I was in the final chapter of Laziness Does Not Exist, taking this detour. After a kilometer, I realized Google Maps had taken me to what we would call an interstate (inter-municipality?) for the last 2.5 km. There was no shoulder to walk on next to it, it would clearly be extremely dangerous to walk on this road.
I had added a km, to the last three kms, when I was already wiped. I knew I had three options: 1. take the dangerous road, 2. go back another km and add two kms to my 42 km journey when I’m already tired, or 3. call an Uber.
I knew I should call an Uber. I wanted to call an Uber. I had the book in my ears telling me that pushing myself too hard was bad for me. But I feared "cheating."
I knew it made no sense. I recalled my thought from the second day on the trail, "If the original pilgrims had had access to cars and trains, they would have just used those." Hell, many of them probably rode animals.
But I feared being lazy.
And arriving in an Uber, to a guest house? What if other pilgrims saw? What would they think? Would they think I was lazy? Weak? I already wasn't staying in many hostels because of these damn reservations. I can't be even less pilgrim-y!
I soldiered through the km back to the trailhead, knowing that it was still God knows how long till my guest house. I turned off the book in my ears. It was getting on my nerves now.
I can't see the trailhead and call an Uber. Once I see the trailhead there's no going back.
But walking back, I knew that I was working against what I’m trying so hard to incorporate into my life - not running myself into the ground. I was already so tired. I could make it. But I would hate it every step of the way and be even more sapped of energy for tomorrow, which was another long day. I decided I don't want this to be a pattern for my trip or my life. If I wasn’t already so tired, I wouldn’t have been watching the countdown on Google Maps so closely.
Everything pushing me forward, was a fear of what other people would think and my need to be the ruggedly individualistic hero of my own story that nobody else gets to write, and nobody has to read
So for the purpose of my Camino, and not for the acclaim of a few extra traditional steps, I called the fucking Uber right from that trailhead where I took the detour. Right next to it. I just sat there and let it burn a hole in my ego. When I got dropped off at the guest house, I'd walked over 26 miles. I was 1 km short what I had planned for the day. Intellectualizing something isn't practicing it. I have to start small. Even if it's just one km.
I kept justifying in my head, well I did an extra long route on accident the other day.
I've gotten lost so many times, that's extra kms too.
And all the kms exploring towns.
What the HELL am I counting kms for?! Who is going to make sure I walk exactly the number of kms from Lisbon to Santiago?? I don't even know off the top of my head how many there are. I have the arbitrary metrics I'm killing my self to reach. They're ridiculous.
So when I got to the guest house and they had no food, I pulled out my phone again and ordered Uber Eats for the first time in my life.
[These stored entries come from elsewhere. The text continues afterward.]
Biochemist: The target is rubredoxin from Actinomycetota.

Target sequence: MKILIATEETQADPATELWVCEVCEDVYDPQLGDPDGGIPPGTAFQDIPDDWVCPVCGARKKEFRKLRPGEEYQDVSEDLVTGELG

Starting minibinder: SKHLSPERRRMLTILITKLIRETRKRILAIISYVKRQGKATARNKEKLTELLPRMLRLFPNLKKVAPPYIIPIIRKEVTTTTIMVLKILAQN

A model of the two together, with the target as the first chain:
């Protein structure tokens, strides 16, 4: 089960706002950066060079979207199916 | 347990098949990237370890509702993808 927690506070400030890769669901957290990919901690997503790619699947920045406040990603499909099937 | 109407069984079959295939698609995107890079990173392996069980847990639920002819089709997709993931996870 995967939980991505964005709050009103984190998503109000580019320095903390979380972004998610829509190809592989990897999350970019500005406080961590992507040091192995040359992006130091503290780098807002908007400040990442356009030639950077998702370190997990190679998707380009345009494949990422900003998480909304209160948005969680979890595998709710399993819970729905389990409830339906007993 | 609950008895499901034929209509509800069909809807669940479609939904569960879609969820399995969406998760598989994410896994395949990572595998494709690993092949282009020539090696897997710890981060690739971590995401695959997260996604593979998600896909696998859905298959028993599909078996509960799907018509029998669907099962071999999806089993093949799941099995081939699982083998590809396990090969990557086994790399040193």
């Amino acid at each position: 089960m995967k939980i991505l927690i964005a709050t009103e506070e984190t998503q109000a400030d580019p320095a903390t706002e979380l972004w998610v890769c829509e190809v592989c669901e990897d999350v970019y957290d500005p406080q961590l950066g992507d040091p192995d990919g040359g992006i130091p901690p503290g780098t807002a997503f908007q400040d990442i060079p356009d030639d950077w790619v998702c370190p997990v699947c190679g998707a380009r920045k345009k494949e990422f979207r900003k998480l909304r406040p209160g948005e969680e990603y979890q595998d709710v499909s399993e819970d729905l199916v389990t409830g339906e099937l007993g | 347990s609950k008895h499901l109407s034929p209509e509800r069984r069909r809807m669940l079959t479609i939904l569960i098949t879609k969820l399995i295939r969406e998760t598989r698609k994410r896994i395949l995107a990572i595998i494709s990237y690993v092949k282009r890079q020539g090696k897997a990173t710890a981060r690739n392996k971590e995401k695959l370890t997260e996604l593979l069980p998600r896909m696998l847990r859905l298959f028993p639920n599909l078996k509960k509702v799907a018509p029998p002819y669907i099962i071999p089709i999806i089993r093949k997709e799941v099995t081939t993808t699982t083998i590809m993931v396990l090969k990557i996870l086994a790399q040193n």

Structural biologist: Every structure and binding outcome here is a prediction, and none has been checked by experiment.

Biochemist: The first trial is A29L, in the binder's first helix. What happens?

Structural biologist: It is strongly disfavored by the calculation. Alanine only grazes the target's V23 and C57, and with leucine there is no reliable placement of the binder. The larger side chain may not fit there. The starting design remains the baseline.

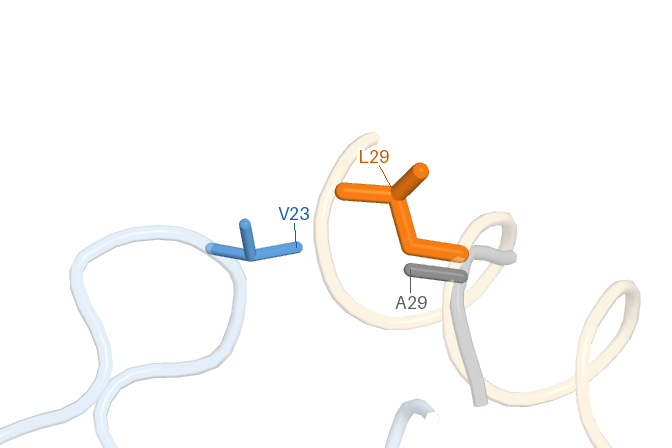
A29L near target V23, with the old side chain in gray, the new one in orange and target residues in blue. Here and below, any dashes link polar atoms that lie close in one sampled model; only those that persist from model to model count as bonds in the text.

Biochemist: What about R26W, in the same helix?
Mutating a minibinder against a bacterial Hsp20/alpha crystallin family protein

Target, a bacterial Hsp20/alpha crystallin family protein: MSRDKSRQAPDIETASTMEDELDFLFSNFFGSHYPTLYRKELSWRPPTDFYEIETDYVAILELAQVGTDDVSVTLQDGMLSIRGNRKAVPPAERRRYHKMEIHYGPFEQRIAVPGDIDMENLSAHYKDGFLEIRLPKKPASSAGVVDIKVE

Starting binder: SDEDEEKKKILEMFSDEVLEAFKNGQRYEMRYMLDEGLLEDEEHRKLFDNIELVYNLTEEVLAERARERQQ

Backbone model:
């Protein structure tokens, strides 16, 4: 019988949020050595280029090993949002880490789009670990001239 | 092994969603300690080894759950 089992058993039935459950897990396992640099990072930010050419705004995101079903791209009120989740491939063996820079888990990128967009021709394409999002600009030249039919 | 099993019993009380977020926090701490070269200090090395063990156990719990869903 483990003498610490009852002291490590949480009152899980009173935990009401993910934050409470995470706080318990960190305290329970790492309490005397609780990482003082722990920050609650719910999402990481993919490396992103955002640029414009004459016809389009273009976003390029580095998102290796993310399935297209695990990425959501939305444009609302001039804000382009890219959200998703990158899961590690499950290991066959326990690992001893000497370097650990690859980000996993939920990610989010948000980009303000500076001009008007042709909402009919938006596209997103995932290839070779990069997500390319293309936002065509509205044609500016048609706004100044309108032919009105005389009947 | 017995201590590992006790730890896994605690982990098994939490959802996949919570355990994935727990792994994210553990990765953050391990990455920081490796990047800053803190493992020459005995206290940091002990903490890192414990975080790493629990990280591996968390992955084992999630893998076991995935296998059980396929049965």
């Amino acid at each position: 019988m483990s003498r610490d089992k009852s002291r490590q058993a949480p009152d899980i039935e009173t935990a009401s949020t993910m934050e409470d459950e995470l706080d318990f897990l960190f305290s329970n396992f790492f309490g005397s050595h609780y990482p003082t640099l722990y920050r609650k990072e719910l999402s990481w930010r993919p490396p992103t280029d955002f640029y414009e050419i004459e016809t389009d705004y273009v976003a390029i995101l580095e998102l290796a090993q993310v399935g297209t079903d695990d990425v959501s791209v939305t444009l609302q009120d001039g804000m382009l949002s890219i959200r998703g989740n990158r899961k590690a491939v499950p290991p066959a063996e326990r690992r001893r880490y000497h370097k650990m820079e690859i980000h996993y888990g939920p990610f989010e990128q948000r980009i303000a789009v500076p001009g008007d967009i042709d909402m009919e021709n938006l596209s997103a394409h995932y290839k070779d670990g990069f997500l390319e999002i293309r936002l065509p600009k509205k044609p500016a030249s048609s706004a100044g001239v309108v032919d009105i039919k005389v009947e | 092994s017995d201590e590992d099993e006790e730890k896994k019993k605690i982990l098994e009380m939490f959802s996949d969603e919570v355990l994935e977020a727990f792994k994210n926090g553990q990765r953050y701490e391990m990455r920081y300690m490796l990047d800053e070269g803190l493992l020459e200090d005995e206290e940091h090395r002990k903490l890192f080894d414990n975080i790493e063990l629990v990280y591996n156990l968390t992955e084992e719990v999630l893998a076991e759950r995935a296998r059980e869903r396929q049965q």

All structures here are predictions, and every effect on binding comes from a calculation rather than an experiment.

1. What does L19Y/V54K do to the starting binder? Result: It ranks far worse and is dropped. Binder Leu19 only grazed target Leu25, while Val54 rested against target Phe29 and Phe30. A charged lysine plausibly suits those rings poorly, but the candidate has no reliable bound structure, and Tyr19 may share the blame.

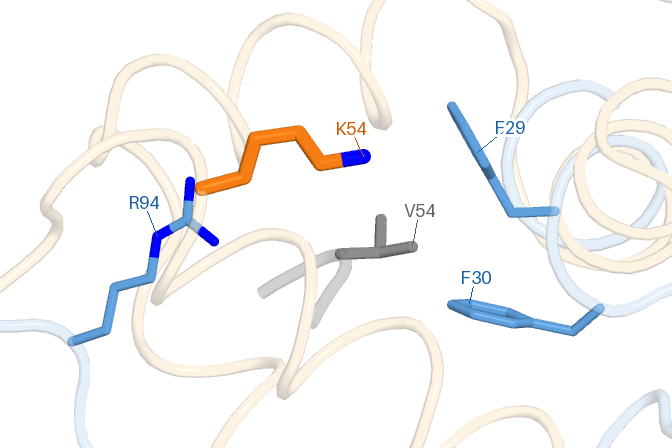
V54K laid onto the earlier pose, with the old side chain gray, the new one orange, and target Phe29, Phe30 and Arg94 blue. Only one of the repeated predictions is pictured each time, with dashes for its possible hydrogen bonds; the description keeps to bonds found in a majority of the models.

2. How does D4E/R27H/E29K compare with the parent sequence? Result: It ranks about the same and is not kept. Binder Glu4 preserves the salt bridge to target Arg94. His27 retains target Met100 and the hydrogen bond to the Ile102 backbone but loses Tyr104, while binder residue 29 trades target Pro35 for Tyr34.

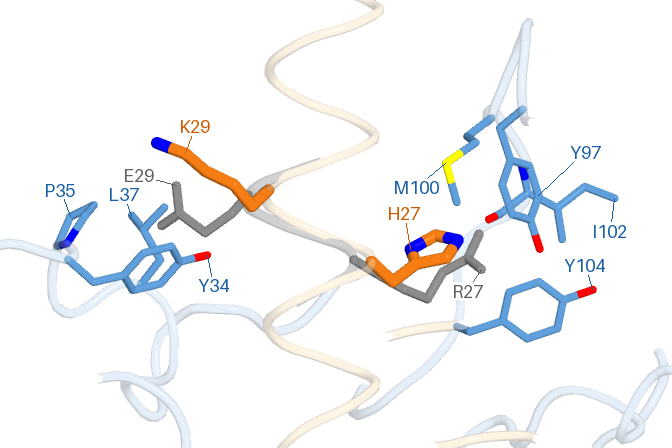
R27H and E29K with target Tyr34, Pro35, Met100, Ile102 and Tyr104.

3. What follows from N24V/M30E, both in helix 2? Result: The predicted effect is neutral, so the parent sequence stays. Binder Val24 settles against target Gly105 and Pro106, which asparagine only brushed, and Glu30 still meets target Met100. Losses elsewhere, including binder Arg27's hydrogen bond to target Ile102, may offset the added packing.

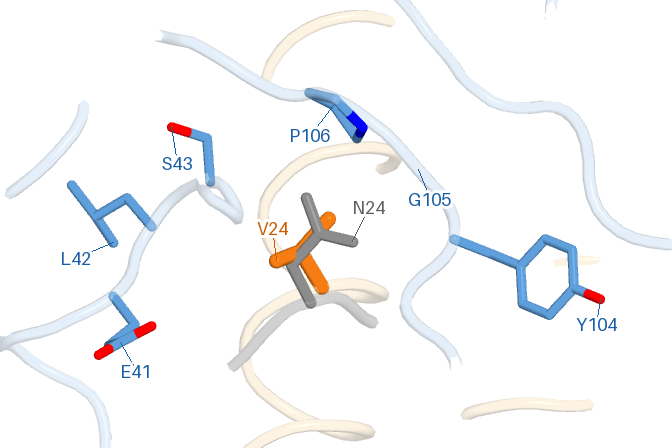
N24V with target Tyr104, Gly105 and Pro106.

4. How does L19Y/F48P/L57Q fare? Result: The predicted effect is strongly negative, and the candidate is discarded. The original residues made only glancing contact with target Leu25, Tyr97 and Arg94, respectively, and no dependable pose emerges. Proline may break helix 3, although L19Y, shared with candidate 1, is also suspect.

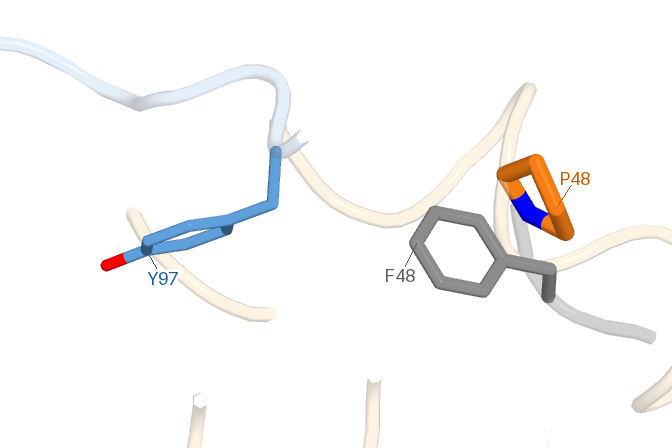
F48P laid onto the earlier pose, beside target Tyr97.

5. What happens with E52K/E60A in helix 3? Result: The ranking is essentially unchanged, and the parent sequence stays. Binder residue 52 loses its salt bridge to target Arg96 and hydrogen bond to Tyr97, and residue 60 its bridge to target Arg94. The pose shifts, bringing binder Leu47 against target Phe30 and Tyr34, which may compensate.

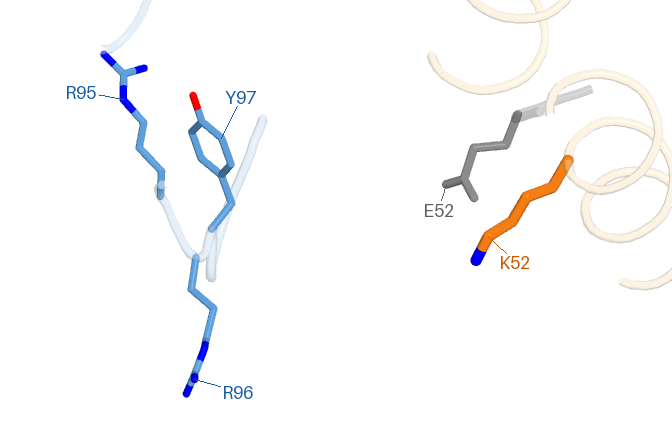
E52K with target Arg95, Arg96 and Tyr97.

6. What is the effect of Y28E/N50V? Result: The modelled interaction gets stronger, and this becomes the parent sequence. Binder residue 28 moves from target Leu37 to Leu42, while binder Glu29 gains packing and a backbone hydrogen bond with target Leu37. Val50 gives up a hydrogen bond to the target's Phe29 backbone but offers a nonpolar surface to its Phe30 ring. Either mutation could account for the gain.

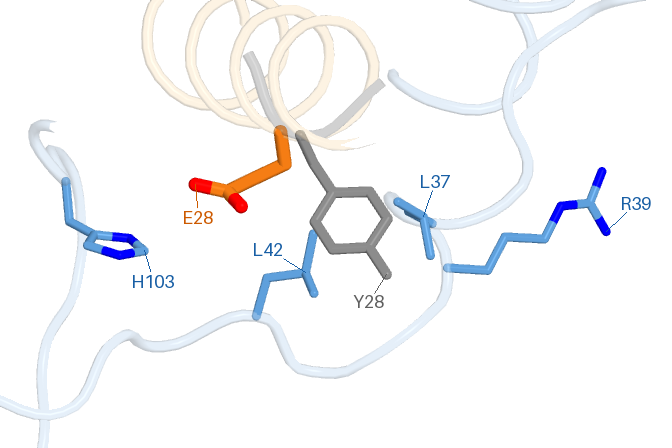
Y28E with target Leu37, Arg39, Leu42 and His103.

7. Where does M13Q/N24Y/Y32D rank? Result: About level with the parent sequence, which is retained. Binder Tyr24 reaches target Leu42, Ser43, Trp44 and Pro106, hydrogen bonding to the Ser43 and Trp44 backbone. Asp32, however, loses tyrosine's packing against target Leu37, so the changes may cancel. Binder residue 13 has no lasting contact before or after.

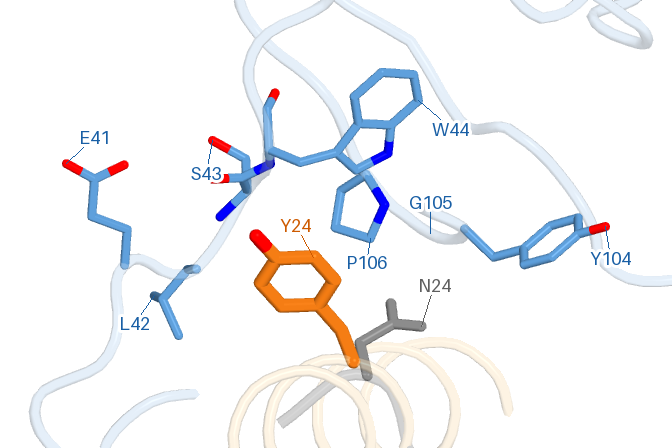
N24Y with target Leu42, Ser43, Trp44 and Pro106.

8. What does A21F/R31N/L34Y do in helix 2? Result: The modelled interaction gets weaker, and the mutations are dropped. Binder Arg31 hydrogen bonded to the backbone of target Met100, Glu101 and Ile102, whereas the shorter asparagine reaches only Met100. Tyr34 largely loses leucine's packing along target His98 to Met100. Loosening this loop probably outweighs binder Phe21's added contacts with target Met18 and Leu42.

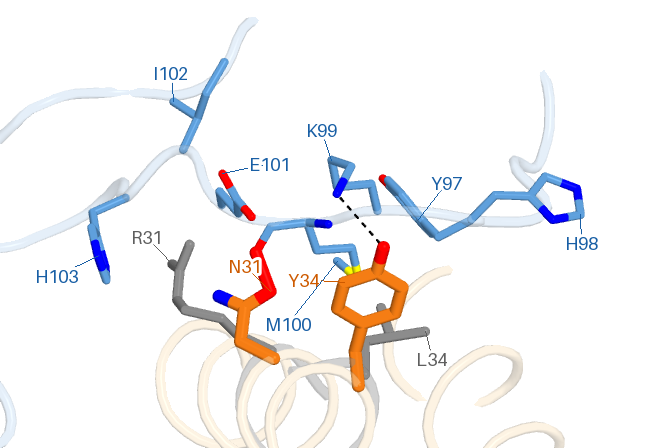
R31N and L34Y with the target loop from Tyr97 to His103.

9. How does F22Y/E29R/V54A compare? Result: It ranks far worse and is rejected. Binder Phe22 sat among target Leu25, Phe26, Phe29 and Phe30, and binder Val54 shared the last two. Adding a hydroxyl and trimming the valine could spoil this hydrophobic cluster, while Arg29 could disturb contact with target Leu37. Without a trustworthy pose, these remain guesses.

Technology isn't all bad yall.
I still have a long way to go (both to Santiago and in unlearning overworking). I woke up with a sore throat the next morning and still decided to walk instead of rest (but also, I am allergic to EVERYTHING y'all, so that doesn't necessarily mean I'm sick. I mean I had to take two rounds of antibiotics right before I got here but still....). So yeah. A long way to go.
But I am trying to enjoy The Way, and not get caught up in the reservations drama and even guilt. And I've started tearing out the journal pages. I realized I had been hesitant to tear them out because what if I forget what I wrote down? My memory hasn't been the same since my second concussion in 2018.
On the Camino Frances, it is traditional to carry a rock with you. Near the end, at the highest point, Cruz de Ferro, you leave your rock. You leave your burden to then descend into the city of St. James. The Portuguese Camino doesn't have that point. So for me, these pages are my weight I'm leaving on the trail. If I forget the feelings that I've processed, then I guess that means it's time to feel it all again. Otherwise, I don't have to hang onto it.
What I'm telling y'all is, there is no rock. I'm the baggage.